Each transformer block l has:
  - Forward function f_l: h_l → h_{l+1}  (standard transformer block)
  - Feedback module g_l: h_{l+1} → ĥ_l   (learned reconstruction, linear)

Training loop per step:
  1. Forward pass: compute h_0, h_1, ..., h_L
  2. Top target: target_L = h_L - η_target * ∂L/∂h_L
  3. Propagate targets backward via g_l:
     target_l = h_l + g_l(target_{l+1}) - g_l(h_{l+1})    (difference target prop)
  4. Train feedback g_l: minimize reconstruction loss (DRL-style with noise)
  5. Train forward f_l: minimize ||f_l(h_l) - target_{l+1}||² (local loss)
     Within each block, attention uses fused backward, LN uses center_scale, GELU uses STE.

No random matrices. No weight transport. No inter-block chain rule.
"""
import argparse
import json
import math
import pickle

import time
from pathlib import Path

import numpy as np
import torch
import torch.nn as nn
import torch.nn.functional as F

from model_local import LocalGPT, LocalGPTConfig, SoftmaxValueMixLocalFn


def get_batch(split, data_dir, block_size, batch_size, device):
    fn = "train.bin" if split == "train" else "val.bin"
    data = np.memmap(data_dir / fn, dtype=np.uint16, mode="r")
    ix = torch.randint(len(data) - block_size - 1, (batch_size,))
    x = torch.stack([torch.from_numpy(data[i : i + block_size].astype(np.int64)) for i in ix])
    y = torch.stack([torch.from_numpy(data[i + 1 : i + 1 + block_size].astype(np.int64)) for i in ix])
    return x.to(device, non_blocking=True), y.to(device, non_blocking=True)

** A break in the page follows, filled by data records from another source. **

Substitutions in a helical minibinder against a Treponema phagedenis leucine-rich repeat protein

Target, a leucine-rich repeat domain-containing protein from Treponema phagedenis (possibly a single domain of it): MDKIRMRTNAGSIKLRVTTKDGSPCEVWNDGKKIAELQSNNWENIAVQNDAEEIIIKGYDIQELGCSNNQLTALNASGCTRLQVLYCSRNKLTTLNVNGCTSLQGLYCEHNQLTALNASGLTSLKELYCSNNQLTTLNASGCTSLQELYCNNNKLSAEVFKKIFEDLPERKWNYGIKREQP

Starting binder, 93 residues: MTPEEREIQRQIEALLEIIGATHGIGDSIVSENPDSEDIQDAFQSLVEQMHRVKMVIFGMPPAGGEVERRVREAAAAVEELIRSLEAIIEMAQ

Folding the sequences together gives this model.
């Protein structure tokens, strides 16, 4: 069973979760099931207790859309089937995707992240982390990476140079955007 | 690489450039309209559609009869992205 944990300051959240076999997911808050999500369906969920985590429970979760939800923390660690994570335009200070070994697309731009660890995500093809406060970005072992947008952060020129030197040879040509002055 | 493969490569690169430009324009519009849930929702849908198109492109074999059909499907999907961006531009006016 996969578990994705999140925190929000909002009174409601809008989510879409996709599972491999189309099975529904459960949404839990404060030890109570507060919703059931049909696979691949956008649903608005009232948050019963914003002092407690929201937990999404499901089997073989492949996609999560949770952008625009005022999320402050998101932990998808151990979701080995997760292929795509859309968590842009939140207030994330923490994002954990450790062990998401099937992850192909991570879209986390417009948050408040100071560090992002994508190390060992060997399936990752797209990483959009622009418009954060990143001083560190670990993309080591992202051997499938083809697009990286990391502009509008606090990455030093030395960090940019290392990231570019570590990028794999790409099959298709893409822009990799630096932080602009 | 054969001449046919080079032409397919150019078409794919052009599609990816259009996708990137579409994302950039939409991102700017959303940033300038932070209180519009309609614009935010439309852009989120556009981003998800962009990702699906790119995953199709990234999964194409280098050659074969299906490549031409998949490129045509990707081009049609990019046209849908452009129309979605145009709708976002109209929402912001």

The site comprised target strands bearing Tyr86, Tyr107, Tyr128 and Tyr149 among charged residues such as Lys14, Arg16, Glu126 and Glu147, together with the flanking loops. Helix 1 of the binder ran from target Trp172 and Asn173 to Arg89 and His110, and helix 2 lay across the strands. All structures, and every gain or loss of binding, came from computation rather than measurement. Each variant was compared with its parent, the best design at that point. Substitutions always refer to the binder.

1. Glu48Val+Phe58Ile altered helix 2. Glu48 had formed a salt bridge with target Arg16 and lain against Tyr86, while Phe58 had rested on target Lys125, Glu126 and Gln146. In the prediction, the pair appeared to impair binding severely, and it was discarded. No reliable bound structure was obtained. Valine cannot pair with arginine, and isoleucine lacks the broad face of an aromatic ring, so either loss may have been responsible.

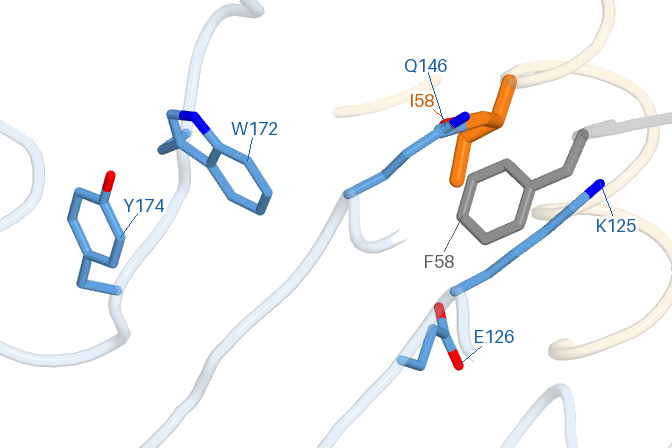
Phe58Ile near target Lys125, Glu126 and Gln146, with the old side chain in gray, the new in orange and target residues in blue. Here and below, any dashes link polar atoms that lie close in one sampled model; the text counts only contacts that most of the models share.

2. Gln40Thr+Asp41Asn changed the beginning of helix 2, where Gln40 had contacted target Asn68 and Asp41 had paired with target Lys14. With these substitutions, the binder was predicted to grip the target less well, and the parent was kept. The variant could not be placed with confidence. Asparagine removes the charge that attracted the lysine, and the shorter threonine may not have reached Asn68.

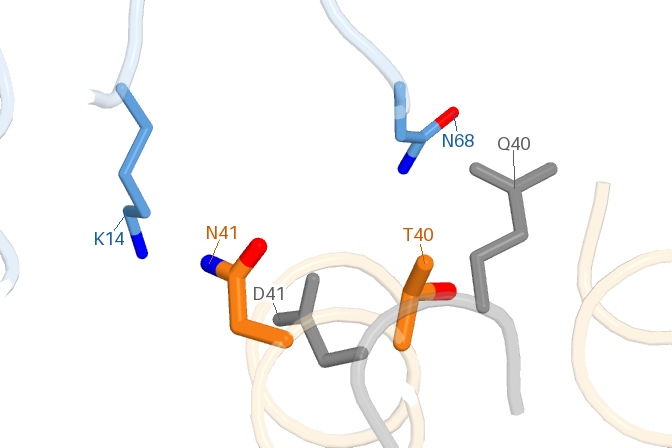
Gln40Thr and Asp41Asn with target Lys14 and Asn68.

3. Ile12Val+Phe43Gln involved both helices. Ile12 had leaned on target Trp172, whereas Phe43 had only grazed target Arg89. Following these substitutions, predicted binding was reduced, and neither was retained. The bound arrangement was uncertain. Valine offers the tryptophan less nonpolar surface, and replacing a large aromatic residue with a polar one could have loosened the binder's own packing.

class FeedbackModule(nn.Module):
    """g_l: h_{l+1} → ĥ_l. Linear reconstruction module."""
    def __init__(self, d_model):
        super().__init__()
        self.linear = nn.Linear(d_model, d_model, bias=False)
        nn.init.eye_(self.linear.weight)  # init as identity (good starting point)

    def forward(self, h):
        return self.linear(h)


class ReconTransformer(nn.Module):
    """Transformer with per-block feedback modules for reconstruction-based training."""

    def __init__(self, config: LocalGPTConfig):
        super().__init__()
        self.config = config
        # Forward model (standard transformer)
        self.tok_emb = nn.Embedding(config.vocab_size, config.n_embd)
        self.pos_emb = nn.Embedding(config.block_size, config.n_embd)
        self.drop = nn.Dropout(config.dropout)

        # Import block class from model_local
        from model_local import LocalBlock
        self.blocks = nn.ModuleList([LocalBlock(config) for _ in range(config.n_layer)])
        self.ln_f = nn.LayerNorm(config.n_embd)
        self.head = nn.Linear(config.n_embd, config.vocab_size, bias=False)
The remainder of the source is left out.